Mr. Singh, who became India's first Sikh prime minister in the predominantly Hindu nation, pledged that his government would ensure harmony between India's religious communities. Although Singh is a common Sikh surname, neither Charan Singh, who was Prime Minister in 1979-1980, nor V.P. Singh, who was Prime Minister in 1989-1990, were Sikhs.
The Congress-led UPA government continued many of the BJP's foreign policies, particularly with regard to improving relations with the US. Prime Minister Singh and President Bush concluded a landmark U.S.-India framework agreement on strategic partnership on July 18, 2005, and both countries are now working to implement this historic understanding. In March 2006, President Bush made a reciprocal visit to India to further the many initiatives that underlie the strategic partnership.
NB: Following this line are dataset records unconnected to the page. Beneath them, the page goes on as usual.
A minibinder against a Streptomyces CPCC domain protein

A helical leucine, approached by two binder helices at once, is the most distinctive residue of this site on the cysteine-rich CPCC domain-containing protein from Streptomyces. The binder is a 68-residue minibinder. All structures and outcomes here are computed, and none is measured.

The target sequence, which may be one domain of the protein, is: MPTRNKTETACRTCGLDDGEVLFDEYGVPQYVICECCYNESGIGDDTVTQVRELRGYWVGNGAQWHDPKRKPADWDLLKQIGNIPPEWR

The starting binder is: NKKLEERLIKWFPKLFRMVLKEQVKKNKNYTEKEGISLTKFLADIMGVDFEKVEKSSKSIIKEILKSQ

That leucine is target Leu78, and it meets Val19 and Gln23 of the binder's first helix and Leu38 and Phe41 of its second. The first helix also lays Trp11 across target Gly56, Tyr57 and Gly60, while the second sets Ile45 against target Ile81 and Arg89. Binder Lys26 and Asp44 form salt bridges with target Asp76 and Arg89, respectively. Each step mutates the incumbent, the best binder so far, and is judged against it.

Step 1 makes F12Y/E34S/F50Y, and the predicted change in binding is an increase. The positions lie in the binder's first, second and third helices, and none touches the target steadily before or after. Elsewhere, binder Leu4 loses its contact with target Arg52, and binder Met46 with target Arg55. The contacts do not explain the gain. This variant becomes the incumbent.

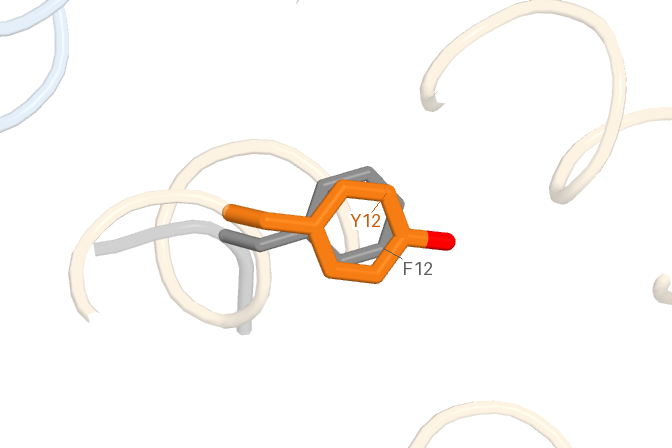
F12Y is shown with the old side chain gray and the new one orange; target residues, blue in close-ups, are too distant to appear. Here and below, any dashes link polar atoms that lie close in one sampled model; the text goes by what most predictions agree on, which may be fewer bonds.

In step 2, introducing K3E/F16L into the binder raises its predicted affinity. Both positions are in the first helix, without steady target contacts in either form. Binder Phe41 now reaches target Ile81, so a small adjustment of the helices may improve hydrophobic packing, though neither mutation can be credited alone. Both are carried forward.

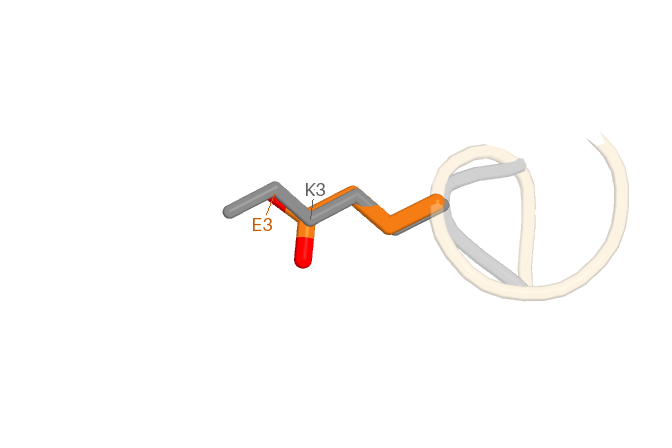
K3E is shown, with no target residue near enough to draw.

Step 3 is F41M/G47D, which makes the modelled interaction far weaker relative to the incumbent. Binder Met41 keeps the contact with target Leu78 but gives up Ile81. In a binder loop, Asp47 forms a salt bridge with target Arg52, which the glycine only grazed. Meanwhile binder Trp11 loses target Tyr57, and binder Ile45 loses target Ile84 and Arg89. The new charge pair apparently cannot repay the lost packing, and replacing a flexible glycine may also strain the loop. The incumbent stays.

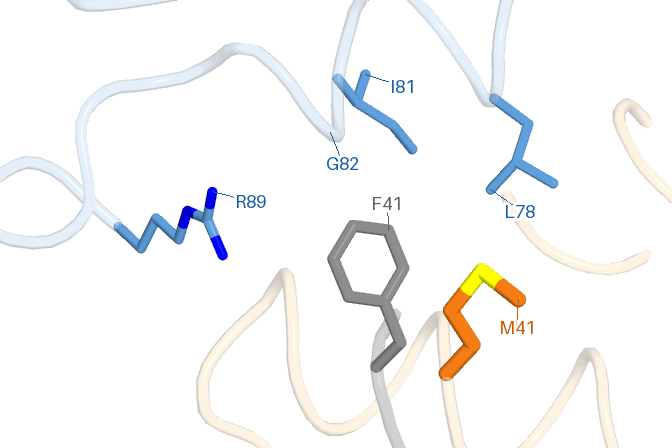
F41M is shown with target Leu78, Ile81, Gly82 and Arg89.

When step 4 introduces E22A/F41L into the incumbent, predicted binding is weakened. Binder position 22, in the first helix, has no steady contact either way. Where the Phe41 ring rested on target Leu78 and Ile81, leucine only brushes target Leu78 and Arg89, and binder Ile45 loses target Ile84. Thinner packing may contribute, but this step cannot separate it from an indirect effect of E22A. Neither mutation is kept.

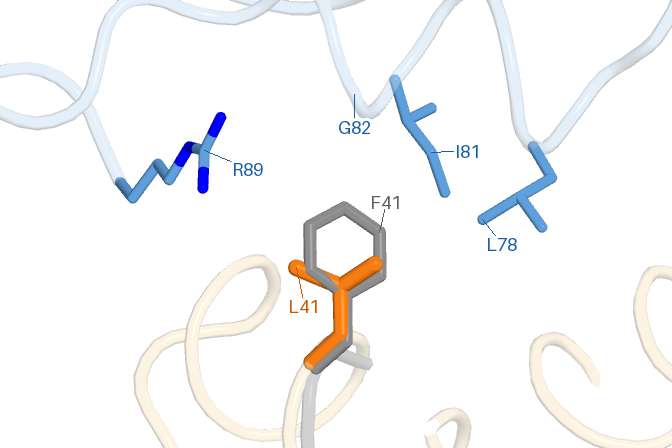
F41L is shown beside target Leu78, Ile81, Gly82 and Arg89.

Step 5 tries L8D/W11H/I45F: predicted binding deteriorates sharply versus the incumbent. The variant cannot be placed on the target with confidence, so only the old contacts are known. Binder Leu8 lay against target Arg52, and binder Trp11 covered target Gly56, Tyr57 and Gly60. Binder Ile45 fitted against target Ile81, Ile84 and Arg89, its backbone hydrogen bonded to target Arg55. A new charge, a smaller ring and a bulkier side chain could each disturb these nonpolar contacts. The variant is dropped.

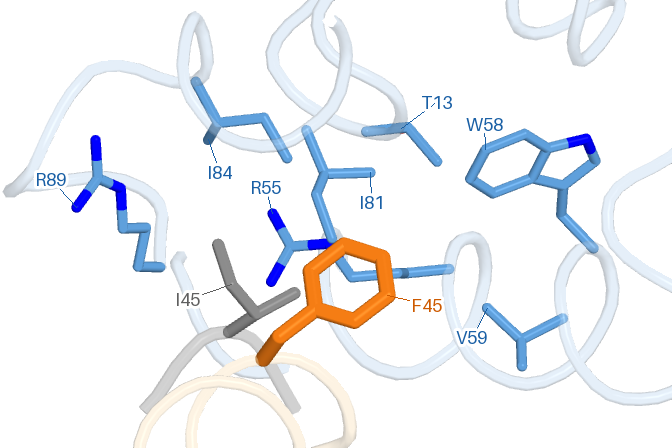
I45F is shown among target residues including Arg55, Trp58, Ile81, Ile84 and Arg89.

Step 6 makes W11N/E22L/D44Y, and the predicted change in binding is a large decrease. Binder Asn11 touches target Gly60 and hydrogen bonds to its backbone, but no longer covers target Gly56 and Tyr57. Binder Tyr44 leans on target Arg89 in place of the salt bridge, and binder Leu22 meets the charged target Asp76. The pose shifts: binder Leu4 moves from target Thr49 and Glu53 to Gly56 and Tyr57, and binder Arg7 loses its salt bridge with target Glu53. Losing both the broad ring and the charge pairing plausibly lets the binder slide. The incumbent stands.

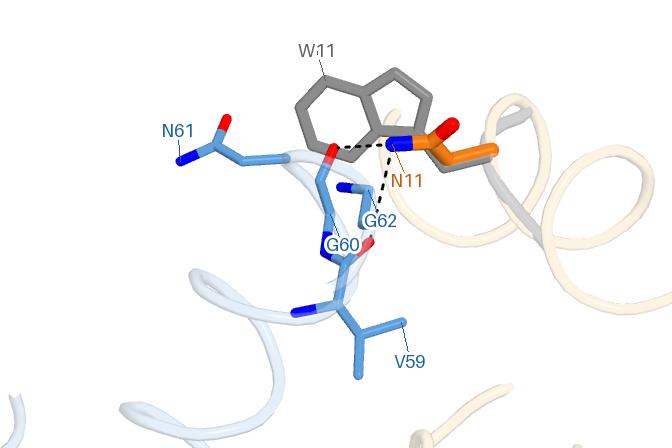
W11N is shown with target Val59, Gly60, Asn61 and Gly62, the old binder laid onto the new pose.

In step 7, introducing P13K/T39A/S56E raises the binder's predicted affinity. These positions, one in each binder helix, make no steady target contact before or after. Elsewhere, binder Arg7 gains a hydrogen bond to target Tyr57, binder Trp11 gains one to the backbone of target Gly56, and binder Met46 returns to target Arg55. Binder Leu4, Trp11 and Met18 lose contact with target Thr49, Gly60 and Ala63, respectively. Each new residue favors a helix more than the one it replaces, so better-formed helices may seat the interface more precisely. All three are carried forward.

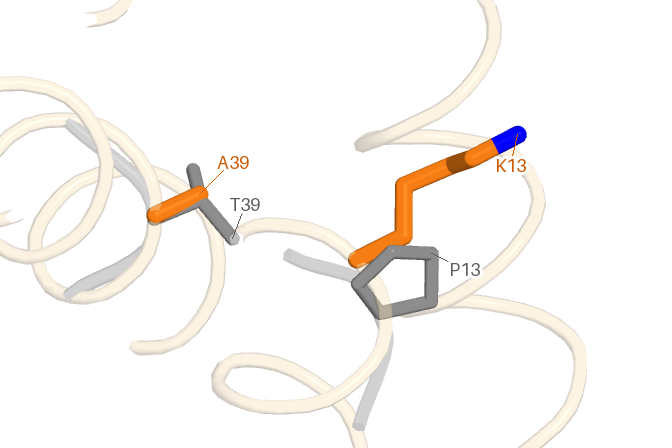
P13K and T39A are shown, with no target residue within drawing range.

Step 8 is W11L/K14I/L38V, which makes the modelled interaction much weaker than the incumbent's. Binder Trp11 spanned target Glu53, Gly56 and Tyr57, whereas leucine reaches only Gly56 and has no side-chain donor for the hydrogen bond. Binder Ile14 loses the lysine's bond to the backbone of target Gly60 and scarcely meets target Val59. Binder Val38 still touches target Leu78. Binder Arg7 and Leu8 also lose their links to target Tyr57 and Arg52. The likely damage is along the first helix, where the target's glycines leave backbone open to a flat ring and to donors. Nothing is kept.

On 22 May 2009, Manmohan Singh took the oath of office as prime minister of India for a second term after his Congress Party's victory in India's 15th parliamentary election. He is the first prime minister since India's independence leader, Jawaharlal Nehru, to be re-elected after serving a full five-year term. The Congress party in India returned to power with a larger share of the vote in the recent parliamentary elections than indicated by pre-election and exit polls. Communist parties, which tried to block the U.S.-India nuclear deal last year, and the right wing Bhartiya Janata Party, the BJP, which attacked the Congress party during the election campaign for being too close to the United States, were both rejected by Indian voters. This had significance for the future of US-India relations. Much of the rhetoric in the campaign by the Communists on the left and by the BJP was to the effect that Congress and Prime Minister Singh was too close to the United States. The increase in support of the prime minister's party is an indication that most Indian voters were not of that view, and that they welcome a closer relationship with the United States.